**Try it:**
Skip the pictures. Output only the lines below starting at the line with "## Arg52→Asn" and ending at the line with "Result: They greatly", both ends included, exactly as they are.

---- Records for the exercise

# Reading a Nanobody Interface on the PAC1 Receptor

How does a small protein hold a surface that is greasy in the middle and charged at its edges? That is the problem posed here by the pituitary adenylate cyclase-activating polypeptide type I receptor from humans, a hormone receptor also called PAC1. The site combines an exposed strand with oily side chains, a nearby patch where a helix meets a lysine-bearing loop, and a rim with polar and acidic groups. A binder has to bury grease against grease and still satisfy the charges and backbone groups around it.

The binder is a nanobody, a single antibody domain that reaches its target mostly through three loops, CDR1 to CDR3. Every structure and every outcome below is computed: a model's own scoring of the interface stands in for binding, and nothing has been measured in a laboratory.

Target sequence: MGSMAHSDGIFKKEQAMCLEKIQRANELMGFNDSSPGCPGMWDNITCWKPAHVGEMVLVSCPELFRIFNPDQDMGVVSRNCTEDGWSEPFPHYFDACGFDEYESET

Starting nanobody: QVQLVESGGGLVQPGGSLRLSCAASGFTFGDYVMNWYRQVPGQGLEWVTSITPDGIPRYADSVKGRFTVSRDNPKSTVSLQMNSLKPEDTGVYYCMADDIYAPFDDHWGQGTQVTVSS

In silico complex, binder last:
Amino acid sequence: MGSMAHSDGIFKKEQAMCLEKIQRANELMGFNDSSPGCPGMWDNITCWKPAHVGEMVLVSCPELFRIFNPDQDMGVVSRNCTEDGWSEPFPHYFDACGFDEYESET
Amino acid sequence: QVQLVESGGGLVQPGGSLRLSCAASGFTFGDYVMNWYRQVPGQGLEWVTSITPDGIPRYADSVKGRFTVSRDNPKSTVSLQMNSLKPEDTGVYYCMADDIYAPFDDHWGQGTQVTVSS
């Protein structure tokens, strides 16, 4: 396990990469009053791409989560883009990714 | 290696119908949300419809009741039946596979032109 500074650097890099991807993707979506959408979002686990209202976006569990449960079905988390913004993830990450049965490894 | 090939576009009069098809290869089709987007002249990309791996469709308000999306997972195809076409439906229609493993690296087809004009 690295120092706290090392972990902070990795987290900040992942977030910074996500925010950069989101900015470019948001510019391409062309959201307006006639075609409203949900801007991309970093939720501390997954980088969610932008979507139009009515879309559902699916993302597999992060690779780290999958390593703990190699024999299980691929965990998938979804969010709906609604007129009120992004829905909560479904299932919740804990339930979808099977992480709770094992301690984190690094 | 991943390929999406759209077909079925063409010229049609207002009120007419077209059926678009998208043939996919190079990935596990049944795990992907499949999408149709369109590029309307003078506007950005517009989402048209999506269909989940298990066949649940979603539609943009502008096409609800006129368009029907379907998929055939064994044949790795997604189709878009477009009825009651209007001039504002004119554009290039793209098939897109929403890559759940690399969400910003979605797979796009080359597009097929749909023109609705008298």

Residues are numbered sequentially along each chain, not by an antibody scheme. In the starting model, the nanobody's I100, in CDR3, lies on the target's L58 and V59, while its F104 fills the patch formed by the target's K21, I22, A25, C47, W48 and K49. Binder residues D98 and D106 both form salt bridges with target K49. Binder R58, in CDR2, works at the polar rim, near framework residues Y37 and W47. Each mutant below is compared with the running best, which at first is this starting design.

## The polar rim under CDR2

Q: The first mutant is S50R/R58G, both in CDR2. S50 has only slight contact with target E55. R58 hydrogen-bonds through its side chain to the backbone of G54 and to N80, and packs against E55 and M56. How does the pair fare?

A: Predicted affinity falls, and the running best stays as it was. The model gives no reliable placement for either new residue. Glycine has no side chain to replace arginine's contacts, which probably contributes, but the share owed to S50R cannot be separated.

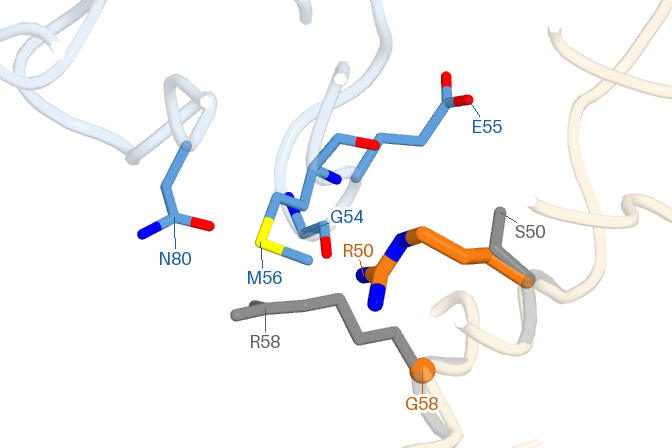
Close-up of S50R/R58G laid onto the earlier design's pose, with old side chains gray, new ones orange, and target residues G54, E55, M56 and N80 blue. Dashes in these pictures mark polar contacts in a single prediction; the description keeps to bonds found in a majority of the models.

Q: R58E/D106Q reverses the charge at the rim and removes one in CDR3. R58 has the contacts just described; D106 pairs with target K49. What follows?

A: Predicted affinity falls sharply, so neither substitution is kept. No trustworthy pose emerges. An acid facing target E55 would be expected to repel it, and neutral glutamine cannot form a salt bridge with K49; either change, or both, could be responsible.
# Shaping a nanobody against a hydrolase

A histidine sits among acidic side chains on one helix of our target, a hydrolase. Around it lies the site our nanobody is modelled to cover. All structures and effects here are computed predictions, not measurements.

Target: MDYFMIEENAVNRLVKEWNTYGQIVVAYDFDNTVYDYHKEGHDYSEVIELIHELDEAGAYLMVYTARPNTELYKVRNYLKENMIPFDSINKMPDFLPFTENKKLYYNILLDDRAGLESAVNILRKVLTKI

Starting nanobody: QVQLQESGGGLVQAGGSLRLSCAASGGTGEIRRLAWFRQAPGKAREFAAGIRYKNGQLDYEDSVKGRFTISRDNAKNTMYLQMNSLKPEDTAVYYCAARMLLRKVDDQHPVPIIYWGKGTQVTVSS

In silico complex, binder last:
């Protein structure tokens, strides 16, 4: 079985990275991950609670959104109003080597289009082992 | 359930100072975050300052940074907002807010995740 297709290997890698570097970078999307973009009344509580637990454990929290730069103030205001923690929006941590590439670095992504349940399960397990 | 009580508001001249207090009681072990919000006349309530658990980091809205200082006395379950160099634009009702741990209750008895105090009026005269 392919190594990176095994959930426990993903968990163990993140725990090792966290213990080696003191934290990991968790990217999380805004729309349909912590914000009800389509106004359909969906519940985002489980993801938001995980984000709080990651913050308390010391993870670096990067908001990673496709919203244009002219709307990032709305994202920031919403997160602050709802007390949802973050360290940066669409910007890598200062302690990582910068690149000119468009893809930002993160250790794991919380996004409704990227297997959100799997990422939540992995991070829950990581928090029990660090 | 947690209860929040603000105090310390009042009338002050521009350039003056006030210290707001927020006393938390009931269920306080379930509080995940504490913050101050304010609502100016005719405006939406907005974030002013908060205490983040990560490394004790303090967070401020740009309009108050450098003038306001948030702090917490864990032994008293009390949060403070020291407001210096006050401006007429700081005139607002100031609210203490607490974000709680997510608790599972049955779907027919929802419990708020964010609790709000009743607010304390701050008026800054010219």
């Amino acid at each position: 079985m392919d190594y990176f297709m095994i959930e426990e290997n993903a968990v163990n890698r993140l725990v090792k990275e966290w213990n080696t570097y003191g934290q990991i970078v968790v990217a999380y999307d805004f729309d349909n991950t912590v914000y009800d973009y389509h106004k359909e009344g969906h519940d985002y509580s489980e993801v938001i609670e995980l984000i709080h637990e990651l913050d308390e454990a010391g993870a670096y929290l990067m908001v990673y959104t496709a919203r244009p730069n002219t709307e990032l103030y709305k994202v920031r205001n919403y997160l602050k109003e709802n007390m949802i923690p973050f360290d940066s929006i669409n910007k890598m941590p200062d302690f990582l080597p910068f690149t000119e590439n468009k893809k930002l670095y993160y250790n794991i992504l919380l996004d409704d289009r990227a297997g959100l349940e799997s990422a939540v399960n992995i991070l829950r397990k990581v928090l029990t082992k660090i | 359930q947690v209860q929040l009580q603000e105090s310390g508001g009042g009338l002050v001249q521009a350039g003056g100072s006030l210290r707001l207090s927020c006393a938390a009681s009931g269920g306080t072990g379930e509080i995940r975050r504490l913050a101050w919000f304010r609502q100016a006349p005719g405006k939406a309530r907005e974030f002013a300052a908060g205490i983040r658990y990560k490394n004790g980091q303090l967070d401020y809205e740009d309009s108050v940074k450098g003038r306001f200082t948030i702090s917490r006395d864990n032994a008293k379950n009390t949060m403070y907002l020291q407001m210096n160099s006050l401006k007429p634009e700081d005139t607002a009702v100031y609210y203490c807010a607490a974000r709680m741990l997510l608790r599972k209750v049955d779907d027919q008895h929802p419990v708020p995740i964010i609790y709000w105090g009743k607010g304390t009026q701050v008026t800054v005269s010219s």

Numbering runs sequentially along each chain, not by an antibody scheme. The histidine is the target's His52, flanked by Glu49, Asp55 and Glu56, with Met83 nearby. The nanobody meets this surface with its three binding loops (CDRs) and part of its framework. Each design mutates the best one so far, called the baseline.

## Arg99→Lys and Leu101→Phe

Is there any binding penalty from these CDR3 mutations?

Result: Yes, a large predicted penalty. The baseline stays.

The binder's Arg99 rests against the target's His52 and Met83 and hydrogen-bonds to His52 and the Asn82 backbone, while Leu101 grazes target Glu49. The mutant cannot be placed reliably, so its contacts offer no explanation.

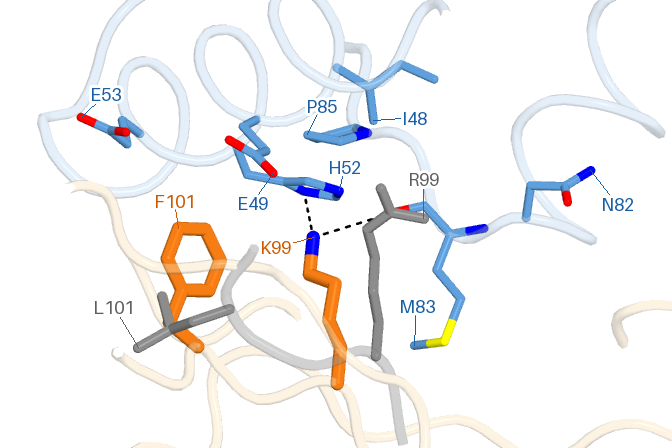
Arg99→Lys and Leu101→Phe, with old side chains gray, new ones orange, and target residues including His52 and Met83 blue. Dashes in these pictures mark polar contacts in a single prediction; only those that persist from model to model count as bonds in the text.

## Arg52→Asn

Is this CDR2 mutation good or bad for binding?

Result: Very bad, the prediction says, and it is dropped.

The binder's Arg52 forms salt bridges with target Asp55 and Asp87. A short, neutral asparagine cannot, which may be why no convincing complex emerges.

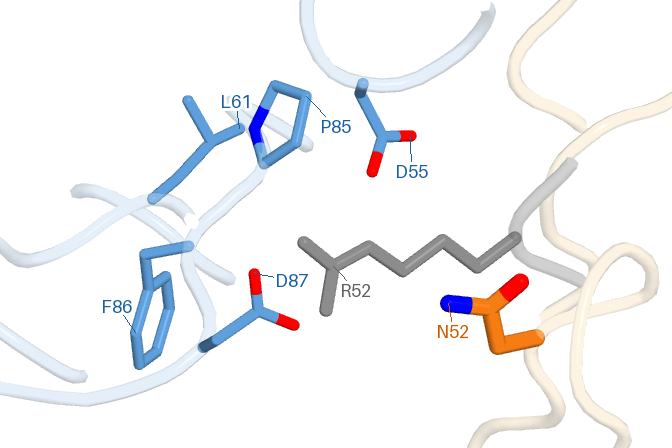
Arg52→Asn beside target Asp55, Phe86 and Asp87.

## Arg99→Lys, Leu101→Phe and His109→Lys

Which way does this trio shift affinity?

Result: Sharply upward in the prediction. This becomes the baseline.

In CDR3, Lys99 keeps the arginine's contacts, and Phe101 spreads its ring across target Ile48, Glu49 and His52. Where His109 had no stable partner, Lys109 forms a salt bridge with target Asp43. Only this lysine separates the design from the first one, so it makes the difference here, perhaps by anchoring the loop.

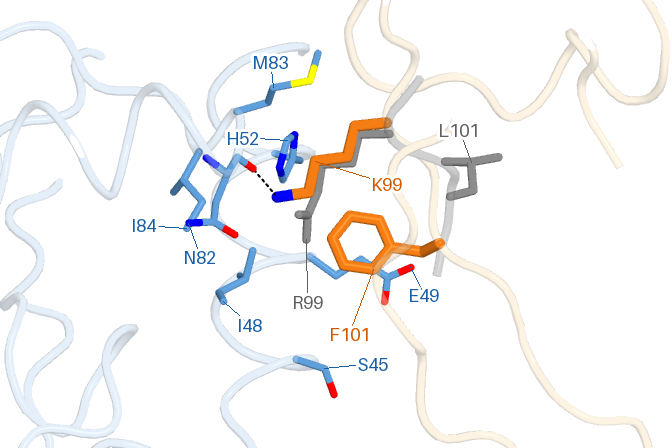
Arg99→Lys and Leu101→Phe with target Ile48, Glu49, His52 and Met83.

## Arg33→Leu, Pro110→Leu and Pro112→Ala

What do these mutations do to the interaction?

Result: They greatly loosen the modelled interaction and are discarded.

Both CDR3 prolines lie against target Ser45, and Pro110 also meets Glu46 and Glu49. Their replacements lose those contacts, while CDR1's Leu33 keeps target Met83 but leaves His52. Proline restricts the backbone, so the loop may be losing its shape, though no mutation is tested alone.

--------

**Output:**
## Arg52→Asn

Is this CDR2 mutation good or bad for binding?

Result: Very bad, the prediction says, and it is dropped.

The binder's Arg52 forms salt bridges with target Asp55 and Asp87. A short, neutral asparagine cannot, which may be why no convincing complex emerges.

Arg52→Asn beside target Asp55, Phe86 and Asp87.

## Arg99→Lys, Leu101→Phe and His109→Lys

Which way does this trio shift affinity?

Result: Sharply upward in the prediction. This becomes the baseline.

In CDR3, Lys99 keeps the arginine's contacts, and Phe101 spreads its ring across target Ile48, Glu49 and His52. Where His109 had no stable partner, Lys109 forms a salt bridge with target Asp43. Only this lysine separates the design from the first one, so it makes the difference here, perhaps by anchoring the loop.

Arg99→Lys and Leu101→Phe with target Ile48, Glu49, His52 and Met83.

## Arg33→Leu, Pro110→Leu and Pro112→Ala

What do these mutations do to the interaction?

Result: They greatly loosen the modelled interaction and are discarded.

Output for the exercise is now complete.